I was late meeting my friend, but she was later – due to the predictable train delays in this wonderful city. So I people watched. But after a short while I realized I was being watched myself. Standing under the florescent lights of the tube awning I noticed a very intriguing woman standing a few meters away. I do sometimes notice women, but this one I noticed in a very different sort of way, and she was very much noticing me. She held a tabloid close to her face, covering most of it save her eyes. She wore high red boots, a long black skirt, trench coat with the sleeves pushed up and black leather gloves with lace arm warmers. She had large black hair and when she lowered her paper it revealed dark lipstick, over-applied on oversized lips. There was something very Carmen San Diego about her. And then she did the most unbritish thing one could image. She made eye contact. But not just eye contact – she gazed. I know what you’re likely to be thinking about her possible vocation, but I don’t think its so. For one, I’ve had that look – and this was not it. Also, she looked concerned or afraid, but more in an overstated 1920’s silent film melodrama sort of way. She then raised her eyebrows, not to say “well hello there” but something more like “good, you’ve noted my presence” and then before I knew it she was mouthing words – not bad words, like it was a code or message that I should have been expecting. And then just as I was finally turned conspicuously facing toward her with a bewildered look on my face – she looked straight up, as if someone was listening from above, dropped her tabloid, turned and ran away down a dark alley and again I was left to ponder the exchange as the loud sound of her stiletto heals faded into the night.

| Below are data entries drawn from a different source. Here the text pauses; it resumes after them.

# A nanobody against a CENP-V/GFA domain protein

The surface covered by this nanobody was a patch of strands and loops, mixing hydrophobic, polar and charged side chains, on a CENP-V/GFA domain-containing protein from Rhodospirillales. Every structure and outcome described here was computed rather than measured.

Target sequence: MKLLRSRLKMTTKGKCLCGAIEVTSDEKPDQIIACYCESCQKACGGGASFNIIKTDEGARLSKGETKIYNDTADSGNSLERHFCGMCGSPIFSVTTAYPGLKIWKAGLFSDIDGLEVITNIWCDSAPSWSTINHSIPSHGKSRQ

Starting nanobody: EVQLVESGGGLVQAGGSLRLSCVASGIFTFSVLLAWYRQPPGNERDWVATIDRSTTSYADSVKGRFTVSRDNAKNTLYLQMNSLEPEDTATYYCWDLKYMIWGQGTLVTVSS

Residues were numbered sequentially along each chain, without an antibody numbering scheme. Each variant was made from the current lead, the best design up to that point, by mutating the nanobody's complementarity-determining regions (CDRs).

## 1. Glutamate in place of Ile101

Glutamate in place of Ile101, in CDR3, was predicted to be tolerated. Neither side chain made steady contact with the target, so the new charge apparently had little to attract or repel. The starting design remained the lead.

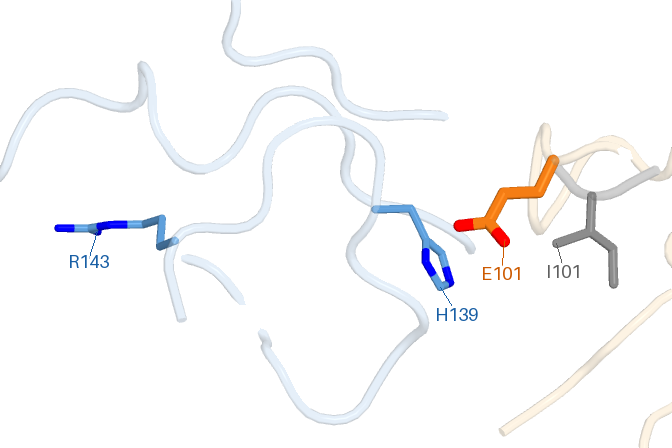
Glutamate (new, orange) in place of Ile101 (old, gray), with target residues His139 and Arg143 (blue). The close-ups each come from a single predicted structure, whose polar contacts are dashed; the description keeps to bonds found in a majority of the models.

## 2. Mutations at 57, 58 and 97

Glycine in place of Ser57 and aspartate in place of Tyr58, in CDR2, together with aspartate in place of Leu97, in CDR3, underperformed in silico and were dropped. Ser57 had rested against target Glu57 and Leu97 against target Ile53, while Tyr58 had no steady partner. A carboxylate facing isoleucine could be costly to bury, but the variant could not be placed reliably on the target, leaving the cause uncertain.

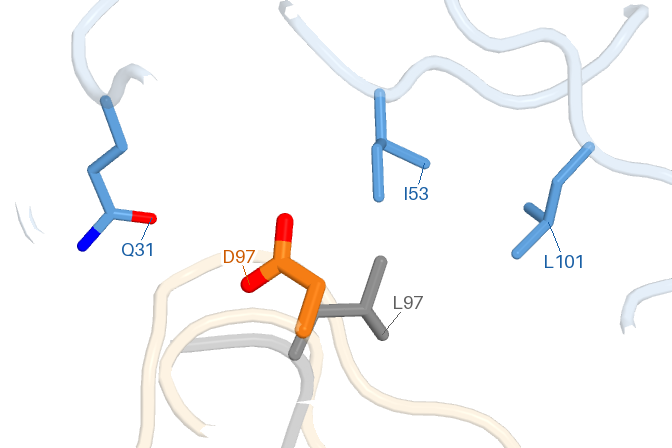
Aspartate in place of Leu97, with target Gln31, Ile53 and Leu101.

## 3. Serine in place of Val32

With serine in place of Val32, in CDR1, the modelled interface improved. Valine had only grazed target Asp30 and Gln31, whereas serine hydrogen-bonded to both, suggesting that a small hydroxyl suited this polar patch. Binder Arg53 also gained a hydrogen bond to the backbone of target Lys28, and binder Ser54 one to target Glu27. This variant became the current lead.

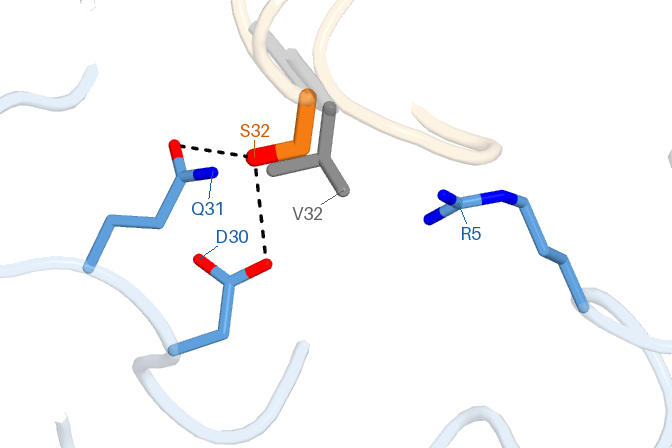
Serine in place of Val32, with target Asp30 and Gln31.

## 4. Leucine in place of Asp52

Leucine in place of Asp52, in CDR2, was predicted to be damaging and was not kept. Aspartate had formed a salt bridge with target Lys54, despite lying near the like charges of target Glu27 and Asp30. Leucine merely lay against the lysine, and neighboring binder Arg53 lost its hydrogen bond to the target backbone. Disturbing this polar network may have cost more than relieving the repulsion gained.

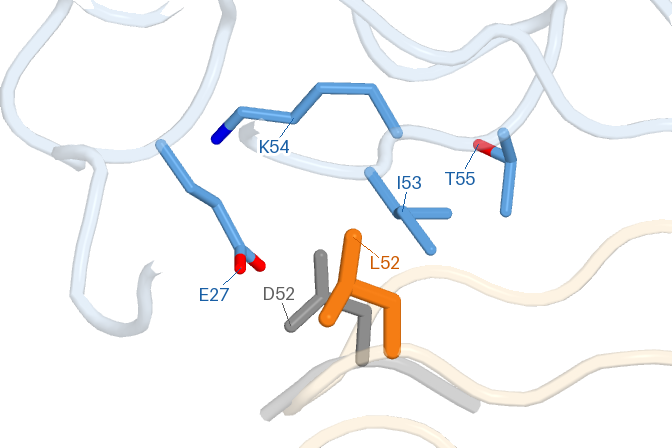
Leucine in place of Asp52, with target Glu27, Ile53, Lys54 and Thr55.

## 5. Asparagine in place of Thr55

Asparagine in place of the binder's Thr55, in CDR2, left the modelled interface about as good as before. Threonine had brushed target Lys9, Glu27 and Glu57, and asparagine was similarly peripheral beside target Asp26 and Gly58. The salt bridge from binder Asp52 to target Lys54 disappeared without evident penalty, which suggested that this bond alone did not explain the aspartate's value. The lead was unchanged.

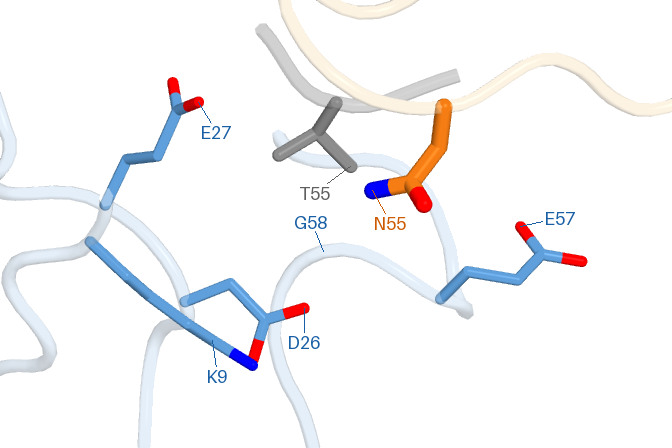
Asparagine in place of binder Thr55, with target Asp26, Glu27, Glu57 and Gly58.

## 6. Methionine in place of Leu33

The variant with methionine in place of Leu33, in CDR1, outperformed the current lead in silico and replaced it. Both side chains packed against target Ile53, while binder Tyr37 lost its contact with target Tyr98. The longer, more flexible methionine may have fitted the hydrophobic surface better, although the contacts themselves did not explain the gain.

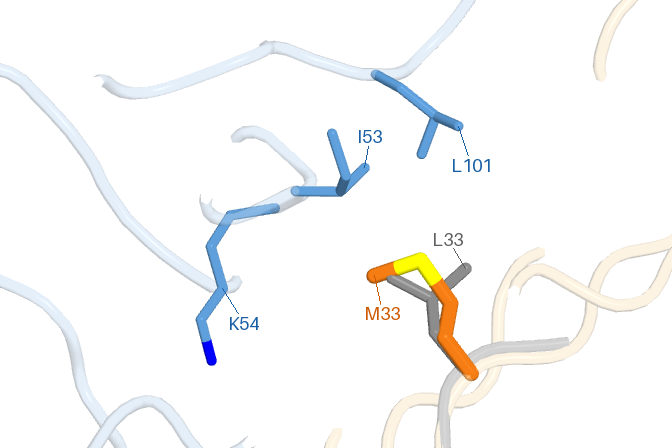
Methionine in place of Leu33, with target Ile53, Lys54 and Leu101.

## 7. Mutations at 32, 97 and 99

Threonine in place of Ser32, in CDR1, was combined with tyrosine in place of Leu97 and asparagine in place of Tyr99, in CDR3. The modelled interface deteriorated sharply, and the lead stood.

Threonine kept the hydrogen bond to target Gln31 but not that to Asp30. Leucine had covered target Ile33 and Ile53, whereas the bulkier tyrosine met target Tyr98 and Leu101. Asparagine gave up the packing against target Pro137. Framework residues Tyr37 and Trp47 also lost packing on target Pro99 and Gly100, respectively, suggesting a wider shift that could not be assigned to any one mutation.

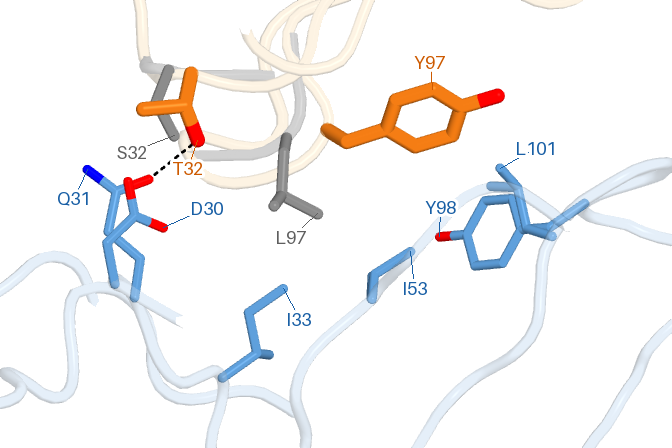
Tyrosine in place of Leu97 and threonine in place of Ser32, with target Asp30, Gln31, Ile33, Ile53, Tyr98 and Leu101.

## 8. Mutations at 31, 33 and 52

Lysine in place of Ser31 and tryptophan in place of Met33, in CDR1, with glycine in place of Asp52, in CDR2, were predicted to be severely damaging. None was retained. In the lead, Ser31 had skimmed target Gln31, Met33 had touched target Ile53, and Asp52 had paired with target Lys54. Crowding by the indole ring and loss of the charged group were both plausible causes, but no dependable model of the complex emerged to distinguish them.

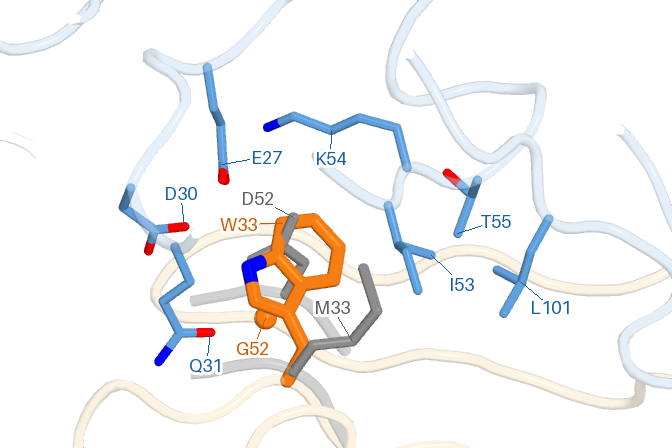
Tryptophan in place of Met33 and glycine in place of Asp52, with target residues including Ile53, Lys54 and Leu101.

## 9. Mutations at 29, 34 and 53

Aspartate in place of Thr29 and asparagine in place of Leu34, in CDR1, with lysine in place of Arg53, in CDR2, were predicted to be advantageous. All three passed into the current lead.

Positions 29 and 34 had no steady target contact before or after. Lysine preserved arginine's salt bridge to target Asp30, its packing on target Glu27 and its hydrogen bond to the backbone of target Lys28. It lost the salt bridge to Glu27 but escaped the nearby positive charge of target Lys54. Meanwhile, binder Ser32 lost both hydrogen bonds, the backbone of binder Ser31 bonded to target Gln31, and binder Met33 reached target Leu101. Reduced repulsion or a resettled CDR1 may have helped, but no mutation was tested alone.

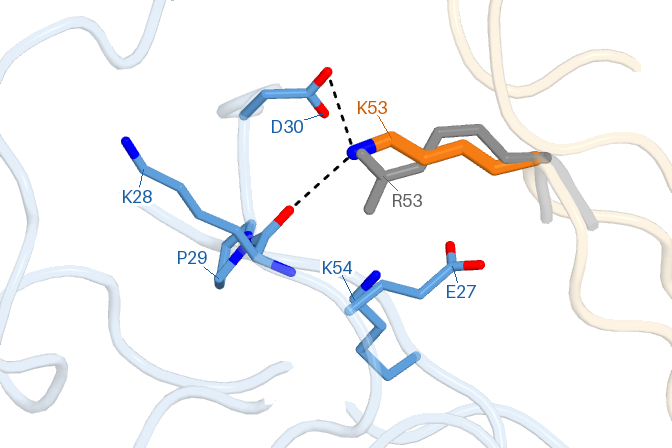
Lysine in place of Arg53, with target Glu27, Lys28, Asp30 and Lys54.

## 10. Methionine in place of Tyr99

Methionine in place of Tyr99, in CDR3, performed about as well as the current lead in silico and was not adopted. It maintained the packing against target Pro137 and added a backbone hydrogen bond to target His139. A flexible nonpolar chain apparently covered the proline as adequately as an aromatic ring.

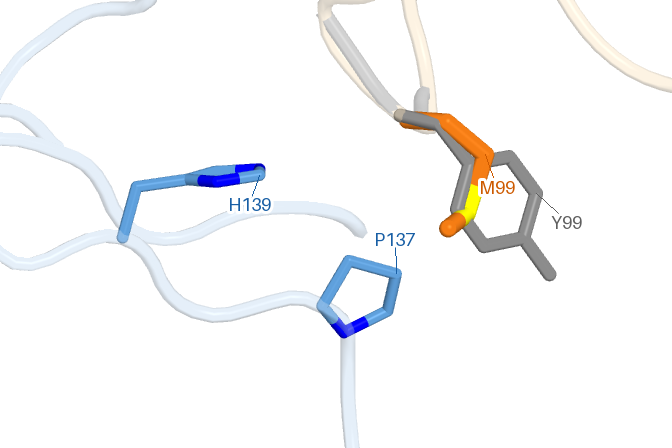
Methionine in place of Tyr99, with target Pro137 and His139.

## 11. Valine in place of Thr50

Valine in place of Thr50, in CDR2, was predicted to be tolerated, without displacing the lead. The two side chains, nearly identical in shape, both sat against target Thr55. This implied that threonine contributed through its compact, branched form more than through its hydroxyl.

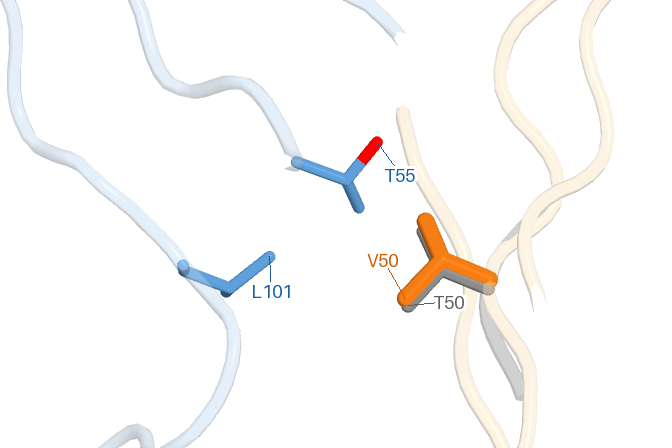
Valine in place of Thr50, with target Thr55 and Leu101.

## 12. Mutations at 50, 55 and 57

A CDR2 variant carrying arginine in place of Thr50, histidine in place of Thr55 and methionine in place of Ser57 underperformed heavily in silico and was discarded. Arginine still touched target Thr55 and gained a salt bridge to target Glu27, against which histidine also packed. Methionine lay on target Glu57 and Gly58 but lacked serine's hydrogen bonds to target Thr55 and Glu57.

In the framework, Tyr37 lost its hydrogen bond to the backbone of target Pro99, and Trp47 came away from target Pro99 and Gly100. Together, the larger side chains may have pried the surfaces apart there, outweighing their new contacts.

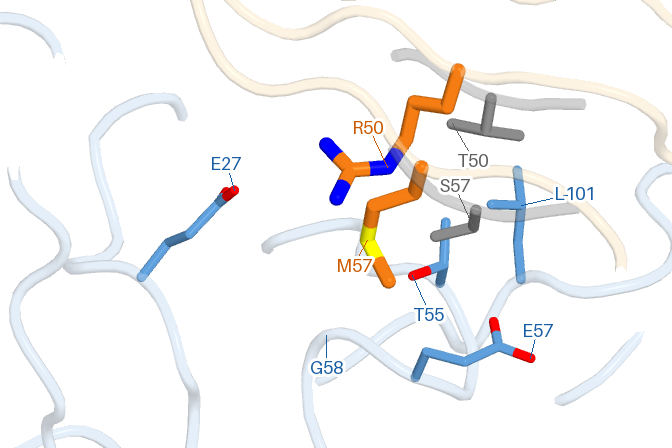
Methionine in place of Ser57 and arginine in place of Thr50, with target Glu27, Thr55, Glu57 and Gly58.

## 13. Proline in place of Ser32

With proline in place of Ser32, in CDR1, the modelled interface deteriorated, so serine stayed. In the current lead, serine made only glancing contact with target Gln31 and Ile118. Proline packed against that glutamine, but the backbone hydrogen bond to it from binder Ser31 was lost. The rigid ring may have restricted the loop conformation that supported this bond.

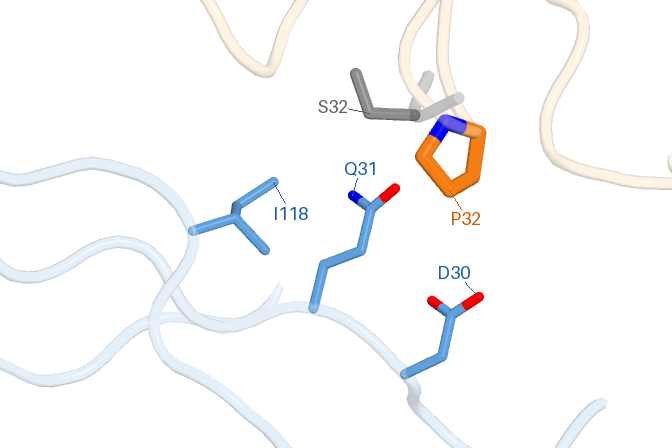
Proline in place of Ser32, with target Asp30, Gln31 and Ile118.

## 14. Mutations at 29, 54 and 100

Finally, my friend arrived, and saved me from these surreptitious women of the night. It was nice, but not nearly so interesting as the other meetings. After our dinner I was seeing my friend off at her stop, and was mid hug when another woman approached us. My friend stepped off the train and abandoned me to my fate with yet another curious woman. This one, though less hilarious or mysterious, but still strange, as the all the trains had been rerouted, and the woman that approached was pointing at a map and rambling on in Portuguese. I apologized for not speaking Portuguese and asked (5 or 6 times) where she was going. “Blah Blah la la la blah Blah blahsito blamino, Clapham North” – she said… my tube stop – but we were both going the opposite direction – coincidence? I think not. I think she was sent by the women in the leather gloves. I offered to escort her home, keeping a wary eye on her at all times. When she sat down, she sat next to me and stared at me intently, body turned fully around in the train seat, but if I looked up she would quickly pivot back to a forward facing position. When we stopped to change trains she followed me one step behind, despite my effort to just walk next to her. She looked nervous and anxious and kept looking over her shoulder, and held onto the strap of my bag as we walked, as though letting go would mean being lost in the dark passages of the underground. Onlookers gave quizzical looks at me with and the Brazilian woman attached to my bag. With no English words and a lot of sign language I learned her name (though I suspect it was a spy alias), occupation, purpose for visit, that she was from Brazil, had been in London for two months and is leaving on Tuesday. I guarded my information more closely. I made sure she got off, as she was snoring loudly in a matter of two minutes lull in our conversation (again, an obvious dramatization). She followed me out and walked the same way home, about fifty meters behind me until I was inside my house. Now lying in bed I wonder if I might have dreamt it, but think I was very awake and also that these intriguing women would make very good characters in the next Woody Allen movie.

3 comments:

Kerron said...

MI5 Follow 1980s Court Jester on Tube - Shocker.

Paul Burgin said...

Kerron I have said before, you would make a good tabloid journo ;).
Travis, how come I have never experienced such exciting moments on the Tube! Actually maybe it is better that I haven't!

Robert & Drea said...

Dear Travis, have you been taking crazy pills?